**Data excerpts:**
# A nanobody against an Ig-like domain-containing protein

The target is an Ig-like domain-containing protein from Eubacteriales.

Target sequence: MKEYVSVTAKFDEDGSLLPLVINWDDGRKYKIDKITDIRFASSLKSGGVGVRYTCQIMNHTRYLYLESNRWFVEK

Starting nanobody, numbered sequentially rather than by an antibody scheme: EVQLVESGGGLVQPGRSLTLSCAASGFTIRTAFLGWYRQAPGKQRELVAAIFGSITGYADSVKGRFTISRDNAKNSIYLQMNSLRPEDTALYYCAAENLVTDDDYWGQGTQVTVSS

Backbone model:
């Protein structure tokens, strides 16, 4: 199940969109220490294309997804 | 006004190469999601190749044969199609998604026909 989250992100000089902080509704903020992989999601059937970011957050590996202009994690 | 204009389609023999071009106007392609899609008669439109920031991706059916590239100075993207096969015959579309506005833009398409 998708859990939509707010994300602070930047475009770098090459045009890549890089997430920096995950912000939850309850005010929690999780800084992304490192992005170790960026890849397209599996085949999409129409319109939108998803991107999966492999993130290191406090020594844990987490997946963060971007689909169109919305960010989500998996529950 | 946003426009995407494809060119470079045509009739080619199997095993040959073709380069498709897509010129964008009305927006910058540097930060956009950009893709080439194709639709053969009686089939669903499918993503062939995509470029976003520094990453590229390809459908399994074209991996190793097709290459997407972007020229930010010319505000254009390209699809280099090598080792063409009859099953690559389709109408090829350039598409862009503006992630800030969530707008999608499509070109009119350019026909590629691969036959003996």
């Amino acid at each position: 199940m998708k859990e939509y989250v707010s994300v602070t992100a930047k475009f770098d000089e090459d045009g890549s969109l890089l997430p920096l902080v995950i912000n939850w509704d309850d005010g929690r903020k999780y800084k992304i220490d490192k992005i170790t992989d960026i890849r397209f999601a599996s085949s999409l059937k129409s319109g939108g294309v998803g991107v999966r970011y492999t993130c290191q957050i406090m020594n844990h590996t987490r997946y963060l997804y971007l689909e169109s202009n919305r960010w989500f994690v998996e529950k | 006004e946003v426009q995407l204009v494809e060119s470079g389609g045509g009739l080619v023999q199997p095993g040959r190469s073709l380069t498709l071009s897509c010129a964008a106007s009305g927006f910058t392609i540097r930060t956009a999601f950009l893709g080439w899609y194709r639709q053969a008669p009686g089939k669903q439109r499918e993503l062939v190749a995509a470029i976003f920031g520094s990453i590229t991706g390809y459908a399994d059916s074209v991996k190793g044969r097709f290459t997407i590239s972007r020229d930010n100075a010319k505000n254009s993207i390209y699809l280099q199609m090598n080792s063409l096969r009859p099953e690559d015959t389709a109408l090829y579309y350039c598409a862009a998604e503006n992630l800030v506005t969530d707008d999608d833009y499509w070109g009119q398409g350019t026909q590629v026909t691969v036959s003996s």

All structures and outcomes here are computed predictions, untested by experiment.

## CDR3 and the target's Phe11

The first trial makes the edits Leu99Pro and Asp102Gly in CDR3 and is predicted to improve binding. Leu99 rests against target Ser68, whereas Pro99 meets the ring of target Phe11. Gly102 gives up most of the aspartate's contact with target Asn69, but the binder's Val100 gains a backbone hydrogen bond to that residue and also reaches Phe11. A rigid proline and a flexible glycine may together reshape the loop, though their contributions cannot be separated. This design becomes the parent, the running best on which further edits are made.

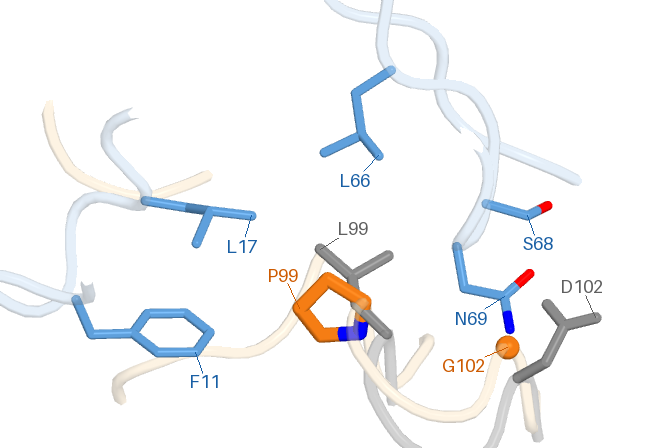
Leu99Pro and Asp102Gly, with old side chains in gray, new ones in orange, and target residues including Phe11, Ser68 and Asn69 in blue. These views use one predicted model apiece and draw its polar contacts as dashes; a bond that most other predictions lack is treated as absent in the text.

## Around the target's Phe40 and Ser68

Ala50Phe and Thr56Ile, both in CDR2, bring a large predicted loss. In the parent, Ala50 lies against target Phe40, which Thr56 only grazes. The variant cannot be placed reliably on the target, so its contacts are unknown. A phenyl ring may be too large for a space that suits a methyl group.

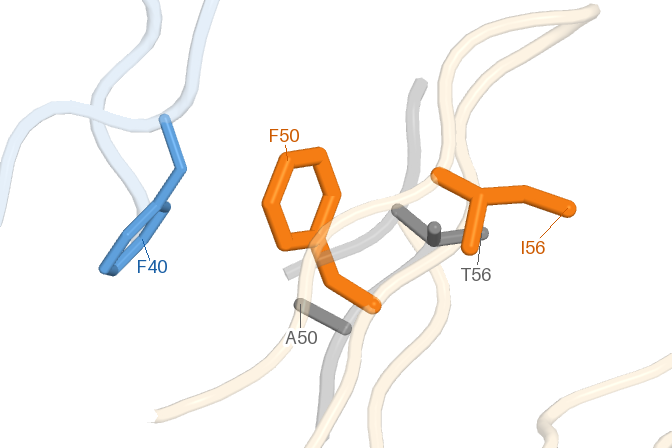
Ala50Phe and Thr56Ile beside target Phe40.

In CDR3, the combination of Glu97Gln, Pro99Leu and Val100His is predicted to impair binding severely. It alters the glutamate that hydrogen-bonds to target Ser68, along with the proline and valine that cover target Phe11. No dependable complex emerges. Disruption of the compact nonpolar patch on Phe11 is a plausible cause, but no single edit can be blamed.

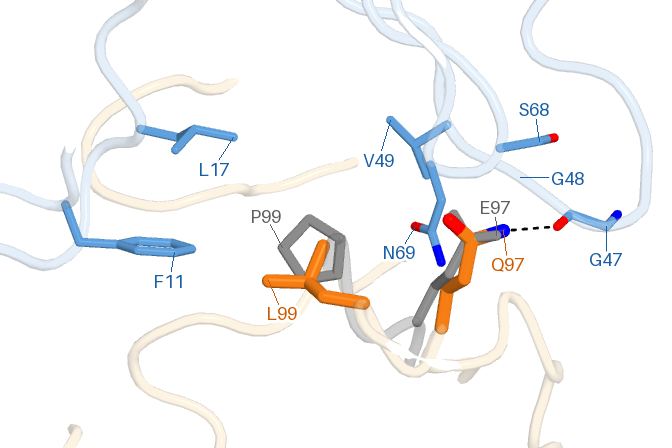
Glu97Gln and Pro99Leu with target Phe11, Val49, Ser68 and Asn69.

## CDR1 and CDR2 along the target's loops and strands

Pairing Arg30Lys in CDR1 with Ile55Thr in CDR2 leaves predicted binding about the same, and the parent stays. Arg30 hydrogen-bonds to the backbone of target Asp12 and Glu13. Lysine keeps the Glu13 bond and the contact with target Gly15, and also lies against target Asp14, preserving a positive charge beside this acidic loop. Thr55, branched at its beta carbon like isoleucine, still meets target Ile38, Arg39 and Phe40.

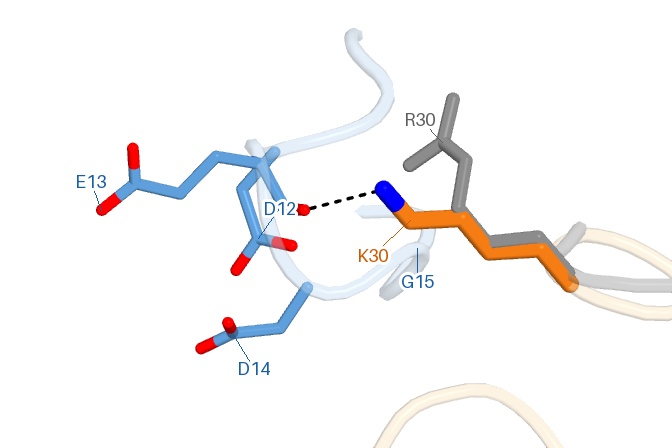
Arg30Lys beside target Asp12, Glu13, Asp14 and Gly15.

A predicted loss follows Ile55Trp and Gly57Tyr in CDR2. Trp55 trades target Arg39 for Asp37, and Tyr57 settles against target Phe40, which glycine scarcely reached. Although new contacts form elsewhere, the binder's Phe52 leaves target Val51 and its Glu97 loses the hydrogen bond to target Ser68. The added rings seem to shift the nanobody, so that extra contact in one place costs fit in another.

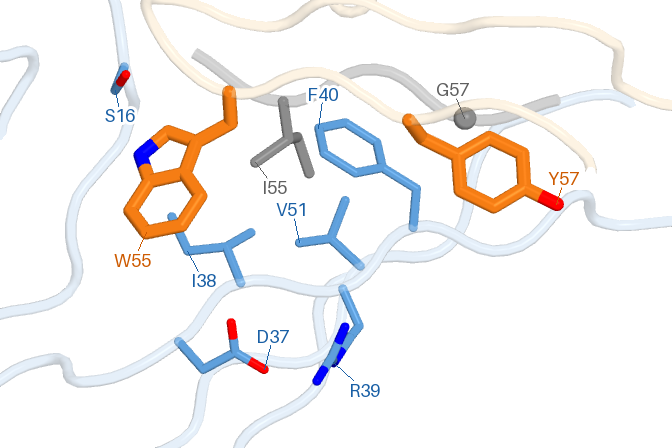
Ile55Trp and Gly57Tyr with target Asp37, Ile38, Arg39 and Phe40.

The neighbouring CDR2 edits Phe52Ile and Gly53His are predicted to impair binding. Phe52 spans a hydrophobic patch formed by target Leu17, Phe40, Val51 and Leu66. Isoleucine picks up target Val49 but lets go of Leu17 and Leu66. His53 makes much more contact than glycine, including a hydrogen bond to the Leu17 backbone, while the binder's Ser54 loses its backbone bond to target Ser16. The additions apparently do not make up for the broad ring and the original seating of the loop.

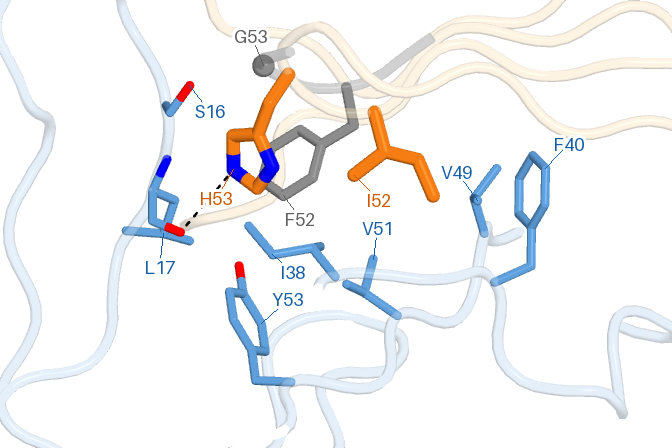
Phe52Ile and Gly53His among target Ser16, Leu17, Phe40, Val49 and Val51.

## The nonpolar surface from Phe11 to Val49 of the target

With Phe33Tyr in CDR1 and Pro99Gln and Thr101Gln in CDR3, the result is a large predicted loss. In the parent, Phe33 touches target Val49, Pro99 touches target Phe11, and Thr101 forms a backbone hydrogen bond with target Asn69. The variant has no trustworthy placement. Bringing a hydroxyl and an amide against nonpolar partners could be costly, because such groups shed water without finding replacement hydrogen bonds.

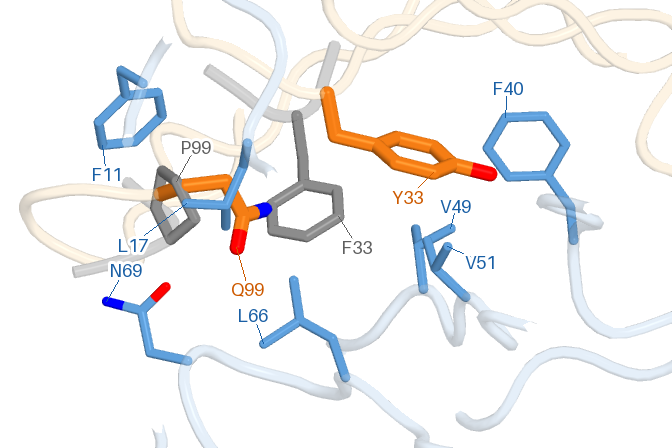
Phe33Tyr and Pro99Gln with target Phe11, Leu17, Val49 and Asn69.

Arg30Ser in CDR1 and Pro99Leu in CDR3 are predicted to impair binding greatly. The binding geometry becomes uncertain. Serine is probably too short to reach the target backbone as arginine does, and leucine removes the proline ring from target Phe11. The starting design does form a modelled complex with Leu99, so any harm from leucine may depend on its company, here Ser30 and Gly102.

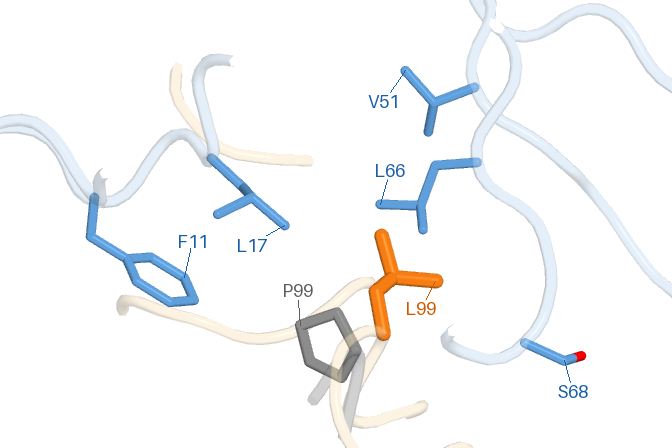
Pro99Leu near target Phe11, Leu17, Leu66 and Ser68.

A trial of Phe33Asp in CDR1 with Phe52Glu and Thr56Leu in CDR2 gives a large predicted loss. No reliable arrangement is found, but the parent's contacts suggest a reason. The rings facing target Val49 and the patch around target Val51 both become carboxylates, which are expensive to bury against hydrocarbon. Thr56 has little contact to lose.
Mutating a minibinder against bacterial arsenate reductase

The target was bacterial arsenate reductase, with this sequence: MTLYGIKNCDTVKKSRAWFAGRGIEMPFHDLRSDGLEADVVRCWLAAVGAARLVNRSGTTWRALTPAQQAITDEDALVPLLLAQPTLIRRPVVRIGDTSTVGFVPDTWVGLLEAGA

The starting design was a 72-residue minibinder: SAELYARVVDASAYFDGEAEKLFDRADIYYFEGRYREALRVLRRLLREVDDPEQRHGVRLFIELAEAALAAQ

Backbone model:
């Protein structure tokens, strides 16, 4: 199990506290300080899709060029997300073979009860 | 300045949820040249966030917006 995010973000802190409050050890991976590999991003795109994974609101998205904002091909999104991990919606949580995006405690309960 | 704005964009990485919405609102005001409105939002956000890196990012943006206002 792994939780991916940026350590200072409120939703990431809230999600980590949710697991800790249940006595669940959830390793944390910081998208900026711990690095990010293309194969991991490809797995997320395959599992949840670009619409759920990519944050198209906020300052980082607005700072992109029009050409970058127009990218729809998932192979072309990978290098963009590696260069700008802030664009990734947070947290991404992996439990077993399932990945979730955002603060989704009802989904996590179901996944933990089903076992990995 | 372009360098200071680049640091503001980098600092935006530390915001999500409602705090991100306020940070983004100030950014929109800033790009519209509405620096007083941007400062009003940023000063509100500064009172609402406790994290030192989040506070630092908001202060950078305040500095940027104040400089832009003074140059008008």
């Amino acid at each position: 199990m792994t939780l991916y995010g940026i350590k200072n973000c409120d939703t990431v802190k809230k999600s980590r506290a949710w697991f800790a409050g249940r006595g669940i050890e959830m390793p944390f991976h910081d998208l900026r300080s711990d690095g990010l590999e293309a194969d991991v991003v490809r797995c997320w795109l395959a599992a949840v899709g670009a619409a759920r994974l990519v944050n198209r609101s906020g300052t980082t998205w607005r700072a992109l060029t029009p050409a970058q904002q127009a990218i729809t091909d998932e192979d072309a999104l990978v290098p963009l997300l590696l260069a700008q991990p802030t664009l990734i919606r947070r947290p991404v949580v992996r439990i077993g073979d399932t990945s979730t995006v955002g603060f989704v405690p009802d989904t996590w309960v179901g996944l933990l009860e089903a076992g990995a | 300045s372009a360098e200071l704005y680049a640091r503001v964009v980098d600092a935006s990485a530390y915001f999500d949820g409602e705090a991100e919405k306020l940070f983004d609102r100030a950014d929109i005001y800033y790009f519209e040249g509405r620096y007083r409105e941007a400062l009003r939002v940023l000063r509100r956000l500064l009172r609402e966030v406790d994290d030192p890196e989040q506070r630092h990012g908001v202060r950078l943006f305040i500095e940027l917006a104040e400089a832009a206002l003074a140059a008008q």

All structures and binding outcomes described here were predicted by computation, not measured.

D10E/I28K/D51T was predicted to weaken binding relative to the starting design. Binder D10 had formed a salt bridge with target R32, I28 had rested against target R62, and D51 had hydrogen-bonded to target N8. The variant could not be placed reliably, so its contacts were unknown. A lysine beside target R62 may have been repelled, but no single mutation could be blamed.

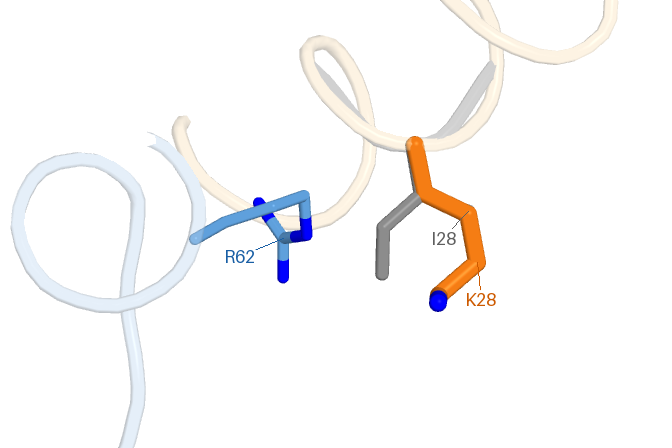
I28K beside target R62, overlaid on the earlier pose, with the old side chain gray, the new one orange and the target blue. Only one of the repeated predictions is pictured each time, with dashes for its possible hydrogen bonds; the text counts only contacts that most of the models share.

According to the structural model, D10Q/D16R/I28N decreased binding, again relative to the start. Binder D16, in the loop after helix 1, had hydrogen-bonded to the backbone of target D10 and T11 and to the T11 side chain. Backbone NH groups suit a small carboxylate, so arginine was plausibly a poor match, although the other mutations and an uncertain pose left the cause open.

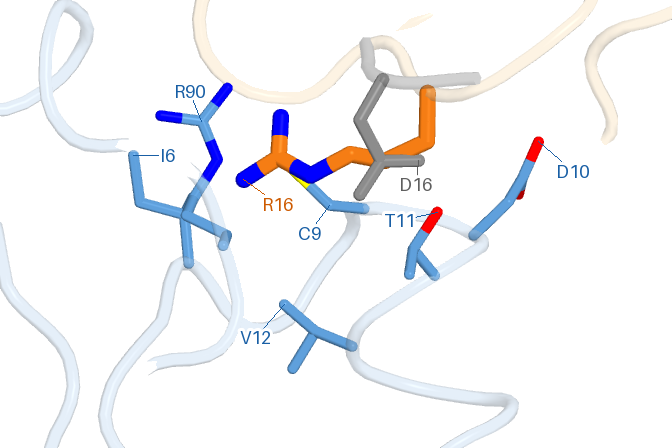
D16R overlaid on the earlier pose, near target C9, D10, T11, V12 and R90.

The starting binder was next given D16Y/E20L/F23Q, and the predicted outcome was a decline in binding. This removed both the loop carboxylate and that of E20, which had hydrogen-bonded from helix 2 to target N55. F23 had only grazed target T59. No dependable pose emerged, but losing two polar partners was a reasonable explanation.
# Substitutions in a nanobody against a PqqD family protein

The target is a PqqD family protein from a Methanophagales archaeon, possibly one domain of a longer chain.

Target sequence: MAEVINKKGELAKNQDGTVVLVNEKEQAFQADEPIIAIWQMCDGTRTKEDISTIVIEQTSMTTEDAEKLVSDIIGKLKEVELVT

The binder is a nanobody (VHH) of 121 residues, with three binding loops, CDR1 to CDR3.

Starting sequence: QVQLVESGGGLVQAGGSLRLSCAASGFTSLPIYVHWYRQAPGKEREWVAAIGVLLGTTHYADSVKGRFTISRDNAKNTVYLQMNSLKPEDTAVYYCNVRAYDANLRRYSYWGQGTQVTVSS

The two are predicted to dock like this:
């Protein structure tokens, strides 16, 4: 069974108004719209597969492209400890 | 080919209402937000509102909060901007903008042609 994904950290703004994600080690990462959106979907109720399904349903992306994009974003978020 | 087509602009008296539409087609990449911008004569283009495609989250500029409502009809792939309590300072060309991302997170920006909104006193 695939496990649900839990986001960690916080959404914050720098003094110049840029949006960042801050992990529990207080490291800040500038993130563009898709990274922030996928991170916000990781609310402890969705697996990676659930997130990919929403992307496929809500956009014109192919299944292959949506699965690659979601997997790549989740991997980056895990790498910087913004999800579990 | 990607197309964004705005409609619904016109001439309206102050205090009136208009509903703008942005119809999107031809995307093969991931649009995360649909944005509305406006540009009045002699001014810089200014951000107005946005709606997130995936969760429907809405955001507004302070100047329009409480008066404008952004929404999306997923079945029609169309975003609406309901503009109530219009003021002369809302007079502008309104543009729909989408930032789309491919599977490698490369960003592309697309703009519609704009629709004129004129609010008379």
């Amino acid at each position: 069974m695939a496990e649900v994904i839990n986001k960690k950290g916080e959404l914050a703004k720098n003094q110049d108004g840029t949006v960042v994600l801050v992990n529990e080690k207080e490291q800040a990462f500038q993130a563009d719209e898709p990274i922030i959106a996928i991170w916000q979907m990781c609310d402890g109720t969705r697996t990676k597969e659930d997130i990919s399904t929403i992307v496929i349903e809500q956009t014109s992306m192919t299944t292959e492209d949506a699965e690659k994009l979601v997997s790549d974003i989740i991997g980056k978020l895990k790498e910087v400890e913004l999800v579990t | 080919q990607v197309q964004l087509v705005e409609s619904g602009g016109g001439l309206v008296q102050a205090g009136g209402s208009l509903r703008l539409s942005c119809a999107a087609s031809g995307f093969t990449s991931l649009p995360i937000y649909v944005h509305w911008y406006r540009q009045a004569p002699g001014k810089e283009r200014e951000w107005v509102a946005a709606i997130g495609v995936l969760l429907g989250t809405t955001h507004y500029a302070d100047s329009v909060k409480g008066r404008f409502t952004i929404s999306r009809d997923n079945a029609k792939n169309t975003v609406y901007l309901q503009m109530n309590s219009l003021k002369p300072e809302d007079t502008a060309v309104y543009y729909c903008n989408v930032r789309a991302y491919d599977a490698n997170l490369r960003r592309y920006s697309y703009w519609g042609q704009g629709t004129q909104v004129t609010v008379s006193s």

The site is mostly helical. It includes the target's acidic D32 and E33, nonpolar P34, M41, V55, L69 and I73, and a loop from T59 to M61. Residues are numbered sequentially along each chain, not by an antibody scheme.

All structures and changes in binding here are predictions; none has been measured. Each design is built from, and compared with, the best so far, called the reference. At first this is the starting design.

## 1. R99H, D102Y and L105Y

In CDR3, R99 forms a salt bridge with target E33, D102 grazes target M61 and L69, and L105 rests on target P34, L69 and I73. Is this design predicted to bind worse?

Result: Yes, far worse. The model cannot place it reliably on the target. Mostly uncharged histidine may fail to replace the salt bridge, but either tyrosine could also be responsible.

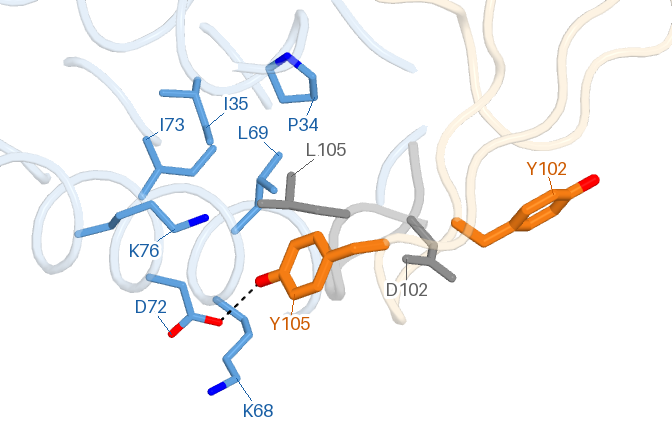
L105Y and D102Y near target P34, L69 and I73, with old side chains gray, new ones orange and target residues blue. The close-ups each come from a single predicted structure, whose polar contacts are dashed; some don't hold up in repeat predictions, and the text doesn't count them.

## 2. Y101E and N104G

**Problem details:** Set down exactly the lines from the opening line of the material through the line in which "16, 4: 199940969109220490294309997804" occurs, both included, and no other lines.

**Solved problem:**
# A nanobody against an Ig-like domain-containing protein

The target is an Ig-like domain-containing protein from Eubacteriales.

Target sequence: MKEYVSVTAKFDEDGSLLPLVINWDDGRKYKIDKITDIRFASSLKSGGVGVRYTCQIMNHTRYLYLESNRWFVEK

Starting nanobody, numbered sequentially rather than by an antibody scheme: EVQLVESGGGLVQPGRSLTLSCAASGFTIRTAFLGWYRQAPGKQRELVAAIFGSITGYADSVKGRFTISRDNAKNSIYLQMNSLRPEDTALYYCAAENLVTDDDYWGQGTQVTVSS

Backbone model:
């Protein structure tokens, strides 16, 4: 199940969109220490294309997804 | 006004190469999601190749044969199609998604026909 989250992100000089902080509704903020992989999601059937970011957050590996202009994690 | 204009389609023999071009106007392609899609008669439109920031991706059916590239100075993207096969015959579309506005833009398409 998708859990939509707010994300602070930047475009770098090459045009890549890089997430920096995950912000939850309850005010929690999780800084992304490192992005170790960026890849397209599996085949999409129409319109939108998803991107999966492999993130290191406090020594844990987490997946963060971007689909169109919305960010989500998996529950 | 946003426009995407494809060119470079045509009739080619199997095993040959073709380069498709897509010129964008009305927006910058540097930060956009950009893709080439194709639709053969009686089939669903499918993503062939995509470029976003520094990453590229390809459908399994074209991996190793097709290459997407972007020229930010010319505000254009390209699809280099090598080792063409009859099953690559389709109408090829350039598409862009503006992630800030969530707008999608499509070109009119350019026909590629691969036959003996």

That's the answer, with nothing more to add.